▸ **WORK ORDER**
Any picture in the records below stays out; return everything else exactly.

▸ **DATASET RECORDS**
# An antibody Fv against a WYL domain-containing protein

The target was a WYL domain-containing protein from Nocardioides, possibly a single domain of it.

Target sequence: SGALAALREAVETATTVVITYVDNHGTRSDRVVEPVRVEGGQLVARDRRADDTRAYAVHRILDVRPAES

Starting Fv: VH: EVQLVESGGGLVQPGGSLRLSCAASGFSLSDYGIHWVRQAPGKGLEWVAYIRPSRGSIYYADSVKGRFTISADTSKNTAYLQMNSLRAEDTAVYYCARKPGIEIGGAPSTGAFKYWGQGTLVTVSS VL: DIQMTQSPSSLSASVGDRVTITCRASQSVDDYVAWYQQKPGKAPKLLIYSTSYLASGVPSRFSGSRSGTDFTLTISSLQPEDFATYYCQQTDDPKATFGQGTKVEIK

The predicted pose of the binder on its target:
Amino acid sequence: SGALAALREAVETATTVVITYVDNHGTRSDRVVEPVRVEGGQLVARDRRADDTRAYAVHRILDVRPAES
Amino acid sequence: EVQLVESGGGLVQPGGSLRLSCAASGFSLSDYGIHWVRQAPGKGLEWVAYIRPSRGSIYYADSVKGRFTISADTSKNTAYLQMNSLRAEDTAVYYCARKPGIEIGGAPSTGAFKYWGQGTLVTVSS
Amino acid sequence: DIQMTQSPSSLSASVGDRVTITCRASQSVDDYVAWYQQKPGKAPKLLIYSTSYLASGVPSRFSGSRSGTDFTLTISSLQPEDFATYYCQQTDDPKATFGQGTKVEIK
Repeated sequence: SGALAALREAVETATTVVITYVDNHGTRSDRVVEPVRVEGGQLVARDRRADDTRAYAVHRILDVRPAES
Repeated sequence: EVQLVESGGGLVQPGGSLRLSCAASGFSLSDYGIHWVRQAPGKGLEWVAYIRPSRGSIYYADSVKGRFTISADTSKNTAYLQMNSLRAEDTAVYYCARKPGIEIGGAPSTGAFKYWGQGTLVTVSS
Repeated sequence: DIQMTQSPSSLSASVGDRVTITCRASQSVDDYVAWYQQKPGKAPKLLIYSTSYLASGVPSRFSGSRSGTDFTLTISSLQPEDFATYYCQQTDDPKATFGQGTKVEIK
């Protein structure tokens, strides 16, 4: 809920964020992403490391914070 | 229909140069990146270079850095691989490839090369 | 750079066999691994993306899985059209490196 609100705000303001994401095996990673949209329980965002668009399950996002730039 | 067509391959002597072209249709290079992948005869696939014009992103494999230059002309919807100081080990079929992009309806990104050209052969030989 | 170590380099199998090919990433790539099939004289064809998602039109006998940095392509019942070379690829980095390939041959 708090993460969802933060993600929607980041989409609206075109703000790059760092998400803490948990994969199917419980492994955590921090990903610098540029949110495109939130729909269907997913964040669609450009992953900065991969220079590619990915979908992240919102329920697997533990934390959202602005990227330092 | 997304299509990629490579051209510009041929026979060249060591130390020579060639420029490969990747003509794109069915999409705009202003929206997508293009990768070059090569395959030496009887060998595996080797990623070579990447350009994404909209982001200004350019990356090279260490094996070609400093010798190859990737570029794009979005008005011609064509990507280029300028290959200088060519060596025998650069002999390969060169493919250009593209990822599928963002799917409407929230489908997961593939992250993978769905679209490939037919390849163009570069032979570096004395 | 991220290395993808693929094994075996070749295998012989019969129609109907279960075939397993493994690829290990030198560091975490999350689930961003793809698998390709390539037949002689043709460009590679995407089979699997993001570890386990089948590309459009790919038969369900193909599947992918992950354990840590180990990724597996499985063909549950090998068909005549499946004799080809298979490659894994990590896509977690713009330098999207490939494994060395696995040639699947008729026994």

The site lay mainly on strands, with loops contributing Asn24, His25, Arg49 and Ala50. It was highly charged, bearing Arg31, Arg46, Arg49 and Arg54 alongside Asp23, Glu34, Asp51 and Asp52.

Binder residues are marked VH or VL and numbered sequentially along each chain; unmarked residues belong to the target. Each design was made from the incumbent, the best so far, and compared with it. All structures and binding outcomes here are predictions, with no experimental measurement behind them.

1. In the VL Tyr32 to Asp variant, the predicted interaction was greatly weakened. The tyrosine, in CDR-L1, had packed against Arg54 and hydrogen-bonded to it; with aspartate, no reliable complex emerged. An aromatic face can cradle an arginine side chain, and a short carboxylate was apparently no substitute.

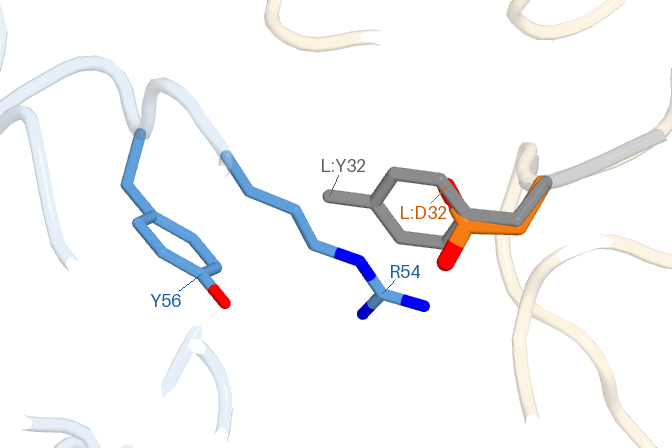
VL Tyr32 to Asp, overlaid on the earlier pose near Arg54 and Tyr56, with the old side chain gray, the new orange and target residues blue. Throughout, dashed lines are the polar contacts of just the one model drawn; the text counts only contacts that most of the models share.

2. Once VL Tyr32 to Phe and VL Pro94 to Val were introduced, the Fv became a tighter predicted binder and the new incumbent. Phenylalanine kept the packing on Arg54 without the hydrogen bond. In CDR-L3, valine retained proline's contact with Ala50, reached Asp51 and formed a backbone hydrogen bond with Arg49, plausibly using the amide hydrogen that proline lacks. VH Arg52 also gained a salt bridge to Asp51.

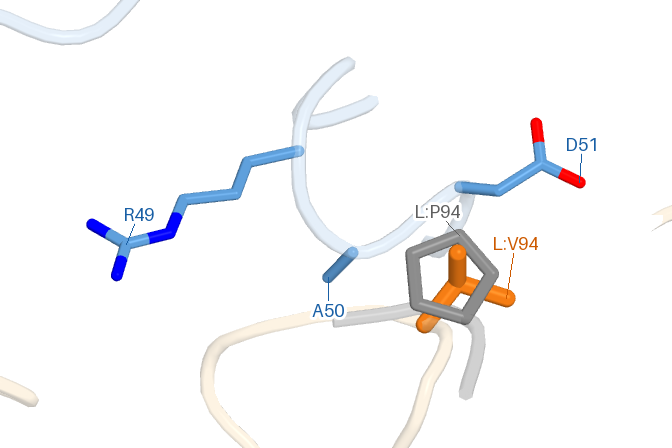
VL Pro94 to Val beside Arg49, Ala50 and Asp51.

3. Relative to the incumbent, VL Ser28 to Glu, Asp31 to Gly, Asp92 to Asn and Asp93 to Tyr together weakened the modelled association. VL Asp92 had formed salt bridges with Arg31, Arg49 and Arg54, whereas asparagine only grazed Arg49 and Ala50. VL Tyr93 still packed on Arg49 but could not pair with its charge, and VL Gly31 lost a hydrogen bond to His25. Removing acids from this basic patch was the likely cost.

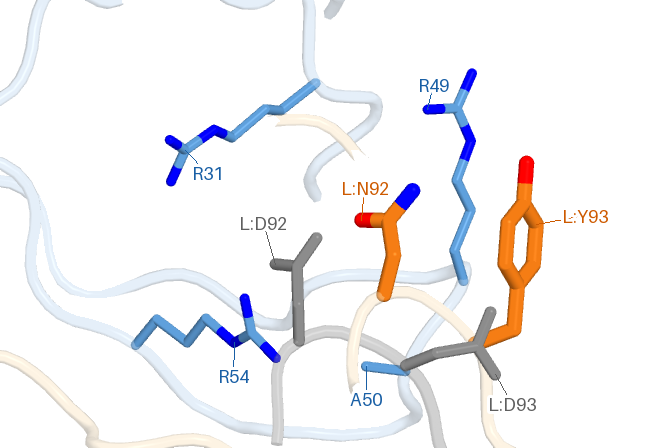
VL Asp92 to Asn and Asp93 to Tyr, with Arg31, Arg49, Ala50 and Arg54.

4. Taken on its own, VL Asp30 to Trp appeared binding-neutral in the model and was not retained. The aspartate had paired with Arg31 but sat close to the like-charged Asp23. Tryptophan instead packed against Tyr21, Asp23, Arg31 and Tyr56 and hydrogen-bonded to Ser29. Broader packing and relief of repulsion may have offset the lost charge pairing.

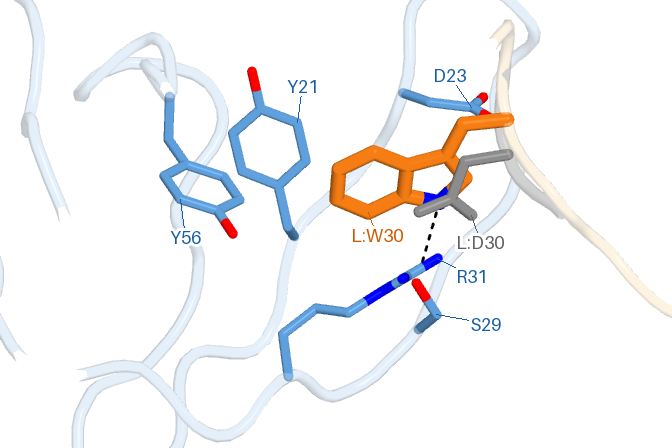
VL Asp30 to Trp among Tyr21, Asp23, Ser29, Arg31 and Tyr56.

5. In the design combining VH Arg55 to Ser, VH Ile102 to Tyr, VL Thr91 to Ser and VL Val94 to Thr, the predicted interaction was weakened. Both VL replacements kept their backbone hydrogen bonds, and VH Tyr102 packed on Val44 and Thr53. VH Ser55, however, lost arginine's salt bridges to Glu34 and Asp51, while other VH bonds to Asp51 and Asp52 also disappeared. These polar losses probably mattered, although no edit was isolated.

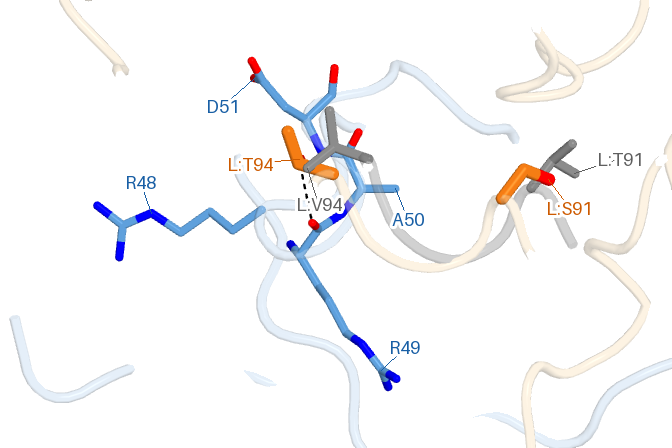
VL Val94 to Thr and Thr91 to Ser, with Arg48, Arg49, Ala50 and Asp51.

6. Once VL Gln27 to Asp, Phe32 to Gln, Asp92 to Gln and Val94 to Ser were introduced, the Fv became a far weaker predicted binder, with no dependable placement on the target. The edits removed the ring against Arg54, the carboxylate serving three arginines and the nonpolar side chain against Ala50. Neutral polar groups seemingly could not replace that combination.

▸ **ANSWER FOR THE TASK**
# An antibody Fv against a WYL domain-containing protein

The target was a WYL domain-containing protein from Nocardioides, possibly a single domain of it.

Target sequence: SGALAALREAVETATTVVITYVDNHGTRSDRVVEPVRVEGGQLVARDRRADDTRAYAVHRILDVRPAES

Starting Fv: VH: EVQLVESGGGLVQPGGSLRLSCAASGFSLSDYGIHWVRQAPGKGLEWVAYIRPSRGSIYYADSVKGRFTISADTSKNTAYLQMNSLRAEDTAVYYCARKPGIEIGGAPSTGAFKYWGQGTLVTVSS VL: DIQMTQSPSSLSASVGDRVTITCRASQSVDDYVAWYQQKPGKAPKLLIYSTSYLASGVPSRFSGSRSGTDFTLTISSLQPEDFATYYCQQTDDPKATFGQGTKVEIK

The predicted pose of the binder on its target:
Amino acid sequence: SGALAALREAVETATTVVITYVDNHGTRSDRVVEPVRVEGGQLVARDRRADDTRAYAVHRILDVRPAES
Amino acid sequence: EVQLVESGGGLVQPGGSLRLSCAASGFSLSDYGIHWVRQAPGKGLEWVAYIRPSRGSIYYADSVKGRFTISADTSKNTAYLQMNSLRAEDTAVYYCARKPGIEIGGAPSTGAFKYWGQGTLVTVSS
Amino acid sequence: DIQMTQSPSSLSASVGDRVTITCRASQSVDDYVAWYQQKPGKAPKLLIYSTSYLASGVPSRFSGSRSGTDFTLTISSLQPEDFATYYCQQTDDPKATFGQGTKVEIK
Repeated sequence: SGALAALREAVETATTVVITYVDNHGTRSDRVVEPVRVEGGQLVARDRRADDTRAYAVHRILDVRPAES
Repeated sequence: EVQLVESGGGLVQPGGSLRLSCAASGFSLSDYGIHWVRQAPGKGLEWVAYIRPSRGSIYYADSVKGRFTISADTSKNTAYLQMNSLRAEDTAVYYCARKPGIEIGGAPSTGAFKYWGQGTLVTVSS
Repeated sequence: DIQMTQSPSSLSASVGDRVTITCRASQSVDDYVAWYQQKPGKAPKLLIYSTSYLASGVPSRFSGSRSGTDFTLTISSLQPEDFATYYCQQTDDPKATFGQGTKVEIK
């Protein structure tokens, strides 16, 4: 809920964020992403490391914070 | 229909140069990146270079850095691989490839090369 | 750079066999691994993306899985059209490196 609100705000303001994401095996990673949209329980965002668009399950996002730039 | 067509391959002597072209249709290079992948005869696939014009992103494999230059002309919807100081080990079929992009309806990104050209052969030989 | 170590380099199998090919990433790539099939004289064809998602039109006998940095392509019942070379690829980095390939041959 708090993460969802933060993600929607980041989409609206075109703000790059760092998400803490948990994969199917419980492994955590921090990903610098540029949110495109939130729909269907997913964040669609450009992953900065991969220079590619990915979908992240919102329920697997533990934390959202602005990227330092 | 997304299509990629490579051209510009041929026979060249060591130390020579060639420029490969990747003509794109069915999409705009202003929206997508293009990768070059090569395959030496009887060998595996080797990623070579990447350009994404909209982001200004350019990356090279260490094996070609400093010798190859990737570029794009979005008005011609064509990507280029300028290959200088060519060596025998650069002999390969060169493919250009593209990822599928963002799917409407929230489908997961593939992250993978769905679209490939037919390849163009570069032979570096004395 | 991220290395993808693929094994075996070749295998012989019969129609109907279960075939397993493994690829290990030198560091975490999350689930961003793809698998390709390539037949002689043709460009590679995407089979699997993001570890386990089948590309459009790919038969369900193909599947992918992950354990840590180990990724597996499985063909549950090998068909005549499946004799080809298979490659894994990590896509977690713009330098999207490939494994060395696995040639699947008729026994």

The site lay mainly on strands, with loops contributing Asn24, His25, Arg49 and Ala50. It was highly charged, bearing Arg31, Arg46, Arg49 and Arg54 alongside Asp23, Glu34, Asp51 and Asp52.

Binder residues are marked VH or VL and numbered sequentially along each chain; unmarked residues belong to the target. Each design was made from the incumbent, the best so far, and compared with it. All structures and binding outcomes here are predictions, with no experimental measurement behind them.

1. In the VL Tyr32 to Asp variant, the predicted interaction was greatly weakened. The tyrosine, in CDR-L1, had packed against Arg54 and hydrogen-bonded to it; with aspartate, no reliable complex emerged. An aromatic face can cradle an arginine side chain, and a short carboxylate was apparently no substitute.

VL Tyr32 to Asp, overlaid on the earlier pose near Arg54 and Tyr56, with the old side chain gray, the new orange and target residues blue. Throughout, dashed lines are the polar contacts of just the one model drawn; the text counts only contacts that most of the models share.

2. Once VL Tyr32 to Phe and VL Pro94 to Val were introduced, the Fv became a tighter predicted binder and the new incumbent. Phenylalanine kept the packing on Arg54 without the hydrogen bond. In CDR-L3, valine retained proline's contact with Ala50, reached Asp51 and formed a backbone hydrogen bond with Arg49, plausibly using the amide hydrogen that proline lacks. VH Arg52 also gained a salt bridge to Asp51.

VL Pro94 to Val beside Arg49, Ala50 and Asp51.

3. Relative to the incumbent, VL Ser28 to Glu, Asp31 to Gly, Asp92 to Asn and Asp93 to Tyr together weakened the modelled association. VL Asp92 had formed salt bridges with Arg31, Arg49 and Arg54, whereas asparagine only grazed Arg49 and Ala50. VL Tyr93 still packed on Arg49 but could not pair with its charge, and VL Gly31 lost a hydrogen bond to His25. Removing acids from this basic patch was the likely cost.

VL Asp92 to Asn and Asp93 to Tyr, with Arg31, Arg49, Ala50 and Arg54.

4. Taken on its own, VL Asp30 to Trp appeared binding-neutral in the model and was not retained. The aspartate had paired with Arg31 but sat close to the like-charged Asp23. Tryptophan instead packed against Tyr21, Asp23, Arg31 and Tyr56 and hydrogen-bonded to Ser29. Broader packing and relief of repulsion may have offset the lost charge pairing.

VL Asp30 to Trp among Tyr21, Asp23, Ser29, Arg31 and Tyr56.

5. In the design combining VH Arg55 to Ser, VH Ile102 to Tyr, VL Thr91 to Ser and VL Val94 to Thr, the predicted interaction was weakened. Both VL replacements kept their backbone hydrogen bonds, and VH Tyr102 packed on Val44 and Thr53. VH Ser55, however, lost arginine's salt bridges to Glu34 and Asp51, while other VH bonds to Asp51 and Asp52 also disappeared. These polar losses probably mattered, although no edit was isolated.

VL Val94 to Thr and Thr91 to Ser, with Arg48, Arg49, Ala50 and Asp51.

6. Once VL Gln27 to Asp, Phe32 to Gln, Asp92 to Gln and Val94 to Ser were introduced, the Fv became a far weaker predicted binder, with no dependable placement on the target. The edits removed the ring against Arg54, the carboxylate serving three arginines and the nonpolar side chain against Ala50. Neutral polar groups seemingly could not replace that combination.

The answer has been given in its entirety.